Suppose that F is a Herz Schur \((\mathcal {C},G,\alpha )\)-multiplier of the form \(F(s)(M_a) = M_{h_s a}\), where \(h_s : G\rightarrow \mathbb {C}\) is a function, \(s\in G\). We can associate with it the function \(\psi : G\times G\rightarrow \mathbb {C}\), given by \(\psi (s,t) = h_s(t)\). This is the identification made the next statement.

Corollary 5.4

Let \(\varphi : G\times G \rightarrow \mathbb {C}\) be a compact Schur multiplier. Then the function \(\psi : G\times G \rightarrow \mathbb {C}\), given by \(\psi (s,t) = \varphi (t,s^{-1}t)\), is a completely compact Herz Schur \((\mathcal {C},G,\alpha )\)-multiplier.

Proof

By [19], there exists an element \(u = \sum _{i=1}^\infty a_i\otimes b_i \in c_0(G)\otimes _{\mathrm{h}} c_0(G)\) such that \(\varphi (p,q) = \sum _{i=1}^\infty a_i(p) b_i(q)\), \(p,q\in G\). By the injectivity of the Haagerup tensor product [10, Proposition 9.2.5], \(u\in \mathcal {K}\otimes _{\mathrm{h}}\mathcal {K}\). Note that

$$\begin{aligned} \Gamma _{u_s}(M_a)(t) = \sum _{i=1}^\infty a_i(t) b_i(s^{-1}t)a(t), \ \ \ a\in c_0(G), t\in G; \end{aligned}$$

in other words, \(\Gamma _{u_s}(M_a) = M_{h_s a}\), where \(h_s(t) = \varphi (t,s^{-1}t)\), \(t\in G\). The conclusion follows from Theorem 5.3. \(\square \)

6 Some Remarks and Open Questions

In Corollary 3.11, we showed that the amenability of a discrete group G is a sufficient condition for automatic complete compactness: every compact multiplier is in this case completely compact. For such automatic complete compactness it suffices, instead of amenability, to assume that the completely bounded multiplier norm is equivalent to the multiplier norm. By a result of Losert [23], there exist non-amenable groups such that \(M^{\mathrm{cb}}A(G) = MA(G)\), for instance \(SL(2,{\mathbb {R}})\). However we do not know whether there exists a discrete group with this property.

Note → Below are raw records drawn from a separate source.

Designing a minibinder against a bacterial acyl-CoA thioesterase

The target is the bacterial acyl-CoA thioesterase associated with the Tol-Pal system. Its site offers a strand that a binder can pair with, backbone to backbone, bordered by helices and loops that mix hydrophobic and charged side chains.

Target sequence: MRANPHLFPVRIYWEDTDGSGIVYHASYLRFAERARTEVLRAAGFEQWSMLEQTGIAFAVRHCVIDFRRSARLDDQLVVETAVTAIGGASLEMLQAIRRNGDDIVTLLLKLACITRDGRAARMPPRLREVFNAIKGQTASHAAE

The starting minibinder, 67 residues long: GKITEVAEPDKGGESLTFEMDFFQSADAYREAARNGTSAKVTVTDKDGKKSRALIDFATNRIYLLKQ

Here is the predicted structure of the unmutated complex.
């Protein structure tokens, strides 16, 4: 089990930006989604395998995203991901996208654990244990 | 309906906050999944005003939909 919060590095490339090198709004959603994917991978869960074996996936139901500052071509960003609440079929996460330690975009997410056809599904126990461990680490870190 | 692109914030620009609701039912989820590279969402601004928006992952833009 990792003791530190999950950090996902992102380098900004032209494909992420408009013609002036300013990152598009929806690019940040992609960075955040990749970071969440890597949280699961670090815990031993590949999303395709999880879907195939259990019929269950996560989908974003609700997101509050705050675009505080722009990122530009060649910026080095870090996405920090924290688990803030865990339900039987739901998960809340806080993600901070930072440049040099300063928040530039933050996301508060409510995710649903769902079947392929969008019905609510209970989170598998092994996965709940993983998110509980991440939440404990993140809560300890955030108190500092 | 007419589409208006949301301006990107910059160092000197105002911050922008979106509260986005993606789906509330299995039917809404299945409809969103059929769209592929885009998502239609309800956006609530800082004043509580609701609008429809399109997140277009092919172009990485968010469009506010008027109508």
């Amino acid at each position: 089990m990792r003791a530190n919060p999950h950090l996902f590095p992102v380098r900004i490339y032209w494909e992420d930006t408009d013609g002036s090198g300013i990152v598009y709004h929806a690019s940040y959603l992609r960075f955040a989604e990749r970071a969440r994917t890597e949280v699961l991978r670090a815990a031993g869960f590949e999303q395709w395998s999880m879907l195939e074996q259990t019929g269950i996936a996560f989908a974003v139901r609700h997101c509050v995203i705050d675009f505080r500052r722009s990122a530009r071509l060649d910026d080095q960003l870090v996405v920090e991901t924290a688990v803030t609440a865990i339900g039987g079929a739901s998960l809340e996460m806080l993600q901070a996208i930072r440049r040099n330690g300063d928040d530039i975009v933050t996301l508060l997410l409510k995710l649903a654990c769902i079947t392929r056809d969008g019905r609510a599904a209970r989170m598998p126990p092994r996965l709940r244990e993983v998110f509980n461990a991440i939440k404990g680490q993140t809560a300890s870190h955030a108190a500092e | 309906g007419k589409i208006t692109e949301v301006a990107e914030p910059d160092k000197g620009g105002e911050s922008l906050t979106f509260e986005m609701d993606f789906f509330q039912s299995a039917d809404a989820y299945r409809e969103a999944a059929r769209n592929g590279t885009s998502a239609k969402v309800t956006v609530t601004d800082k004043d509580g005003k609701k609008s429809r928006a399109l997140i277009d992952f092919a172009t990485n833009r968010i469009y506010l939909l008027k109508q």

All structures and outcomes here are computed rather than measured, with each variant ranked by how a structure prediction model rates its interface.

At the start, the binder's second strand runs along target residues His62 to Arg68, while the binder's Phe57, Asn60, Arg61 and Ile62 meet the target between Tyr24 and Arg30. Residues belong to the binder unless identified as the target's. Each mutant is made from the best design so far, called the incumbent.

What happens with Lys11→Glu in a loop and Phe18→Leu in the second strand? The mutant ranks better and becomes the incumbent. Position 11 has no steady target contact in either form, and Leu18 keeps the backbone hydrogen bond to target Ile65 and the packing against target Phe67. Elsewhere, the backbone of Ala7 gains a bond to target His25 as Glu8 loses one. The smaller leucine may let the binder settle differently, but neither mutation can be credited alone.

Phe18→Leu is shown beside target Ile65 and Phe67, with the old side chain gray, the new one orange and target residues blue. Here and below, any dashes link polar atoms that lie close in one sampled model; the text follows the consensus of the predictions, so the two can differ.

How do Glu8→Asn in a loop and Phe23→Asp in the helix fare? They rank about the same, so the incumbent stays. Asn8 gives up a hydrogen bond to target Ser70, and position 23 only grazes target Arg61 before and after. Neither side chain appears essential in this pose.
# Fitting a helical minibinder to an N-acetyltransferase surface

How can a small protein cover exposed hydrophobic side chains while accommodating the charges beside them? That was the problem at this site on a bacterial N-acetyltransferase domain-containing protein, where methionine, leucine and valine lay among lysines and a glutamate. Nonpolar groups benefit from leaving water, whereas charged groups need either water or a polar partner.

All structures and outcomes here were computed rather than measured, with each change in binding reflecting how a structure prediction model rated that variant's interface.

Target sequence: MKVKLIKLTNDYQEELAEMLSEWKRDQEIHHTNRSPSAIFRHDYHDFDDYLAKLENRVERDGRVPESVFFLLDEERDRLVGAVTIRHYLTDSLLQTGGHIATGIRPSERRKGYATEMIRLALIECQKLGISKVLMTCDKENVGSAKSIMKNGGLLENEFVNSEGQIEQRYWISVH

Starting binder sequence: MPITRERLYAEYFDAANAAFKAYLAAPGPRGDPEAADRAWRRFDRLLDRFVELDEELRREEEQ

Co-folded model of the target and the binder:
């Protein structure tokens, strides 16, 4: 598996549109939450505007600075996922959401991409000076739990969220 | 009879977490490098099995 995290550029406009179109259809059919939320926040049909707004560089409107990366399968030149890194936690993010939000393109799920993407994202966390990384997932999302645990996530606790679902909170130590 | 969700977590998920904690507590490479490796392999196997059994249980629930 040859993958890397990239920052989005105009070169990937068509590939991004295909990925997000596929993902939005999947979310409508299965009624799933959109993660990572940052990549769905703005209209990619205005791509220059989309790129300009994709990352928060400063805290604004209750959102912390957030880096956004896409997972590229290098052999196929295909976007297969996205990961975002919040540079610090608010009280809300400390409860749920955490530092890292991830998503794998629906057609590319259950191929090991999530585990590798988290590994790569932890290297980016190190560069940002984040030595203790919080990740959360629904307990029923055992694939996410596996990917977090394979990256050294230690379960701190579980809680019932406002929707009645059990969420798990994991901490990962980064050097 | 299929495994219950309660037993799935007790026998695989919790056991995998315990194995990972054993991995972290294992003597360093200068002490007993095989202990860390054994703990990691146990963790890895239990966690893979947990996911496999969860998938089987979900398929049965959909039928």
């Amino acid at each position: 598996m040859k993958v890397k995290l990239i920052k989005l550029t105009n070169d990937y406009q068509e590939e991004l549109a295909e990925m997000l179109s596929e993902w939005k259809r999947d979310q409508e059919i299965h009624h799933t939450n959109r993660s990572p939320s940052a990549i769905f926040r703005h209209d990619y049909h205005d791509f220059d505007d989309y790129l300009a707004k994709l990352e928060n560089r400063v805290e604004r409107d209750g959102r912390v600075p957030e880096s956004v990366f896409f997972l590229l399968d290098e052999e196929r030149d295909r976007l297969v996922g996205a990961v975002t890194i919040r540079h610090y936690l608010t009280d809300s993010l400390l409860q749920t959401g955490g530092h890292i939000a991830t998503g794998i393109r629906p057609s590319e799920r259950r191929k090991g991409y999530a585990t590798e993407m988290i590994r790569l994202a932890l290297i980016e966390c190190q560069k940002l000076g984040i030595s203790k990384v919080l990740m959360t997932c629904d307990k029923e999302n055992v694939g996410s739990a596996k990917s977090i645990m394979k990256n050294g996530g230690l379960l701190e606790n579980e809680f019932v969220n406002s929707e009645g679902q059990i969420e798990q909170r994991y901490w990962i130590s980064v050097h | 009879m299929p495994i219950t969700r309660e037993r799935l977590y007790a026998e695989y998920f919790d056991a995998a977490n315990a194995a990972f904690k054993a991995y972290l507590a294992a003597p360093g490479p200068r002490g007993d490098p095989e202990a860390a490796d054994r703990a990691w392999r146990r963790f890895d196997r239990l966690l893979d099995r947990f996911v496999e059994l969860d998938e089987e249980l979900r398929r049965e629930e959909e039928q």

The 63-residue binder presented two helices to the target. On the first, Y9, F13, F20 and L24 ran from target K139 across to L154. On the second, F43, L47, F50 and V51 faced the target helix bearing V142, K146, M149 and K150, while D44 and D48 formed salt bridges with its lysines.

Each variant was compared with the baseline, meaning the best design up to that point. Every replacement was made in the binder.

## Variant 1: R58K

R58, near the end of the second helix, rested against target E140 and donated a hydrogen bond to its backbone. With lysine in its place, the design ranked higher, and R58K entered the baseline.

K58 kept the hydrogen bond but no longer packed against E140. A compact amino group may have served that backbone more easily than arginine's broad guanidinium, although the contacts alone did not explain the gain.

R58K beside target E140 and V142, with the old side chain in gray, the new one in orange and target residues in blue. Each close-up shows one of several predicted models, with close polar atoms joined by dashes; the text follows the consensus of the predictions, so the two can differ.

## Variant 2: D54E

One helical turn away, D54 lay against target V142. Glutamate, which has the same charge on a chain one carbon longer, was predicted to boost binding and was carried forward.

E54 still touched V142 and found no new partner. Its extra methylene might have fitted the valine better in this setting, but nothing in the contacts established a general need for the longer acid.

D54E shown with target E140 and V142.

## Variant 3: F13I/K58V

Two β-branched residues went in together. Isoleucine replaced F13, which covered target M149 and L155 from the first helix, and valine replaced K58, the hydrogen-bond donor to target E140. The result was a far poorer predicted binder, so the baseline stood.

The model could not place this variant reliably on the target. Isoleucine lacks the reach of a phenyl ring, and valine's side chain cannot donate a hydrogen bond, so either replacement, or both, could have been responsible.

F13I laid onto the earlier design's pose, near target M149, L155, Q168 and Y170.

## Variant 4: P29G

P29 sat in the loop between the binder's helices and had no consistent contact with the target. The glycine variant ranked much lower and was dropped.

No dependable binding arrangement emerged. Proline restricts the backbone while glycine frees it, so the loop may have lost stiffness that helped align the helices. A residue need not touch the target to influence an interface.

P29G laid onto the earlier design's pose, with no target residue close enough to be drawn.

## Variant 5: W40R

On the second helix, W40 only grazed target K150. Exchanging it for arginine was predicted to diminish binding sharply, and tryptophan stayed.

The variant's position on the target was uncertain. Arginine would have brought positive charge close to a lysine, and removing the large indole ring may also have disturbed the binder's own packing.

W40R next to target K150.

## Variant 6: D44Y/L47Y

In Proposition 3.12, we exhibited an example of a multiplier \(u\in MA(G)\), for which the map \(S_u\) is compact but not completely compact. This multiplier however may not be completely bounded, as we only guarantee the boundedness of \(S_u\) if \(u\in MA(G)\). We do not know if there exists a completely bounded compact multiplier which is not completely compact.

Finally, in Corollary 3.9, we showed that if G is a discrete group possessing property (AP) then every completely compact multiplier on G is the limit, in the completely bounded norm, of finitely supported multipliers. It would be interesting to know if (AP) is in fact equivalent to the latter approximation property; we do not know if this holds true.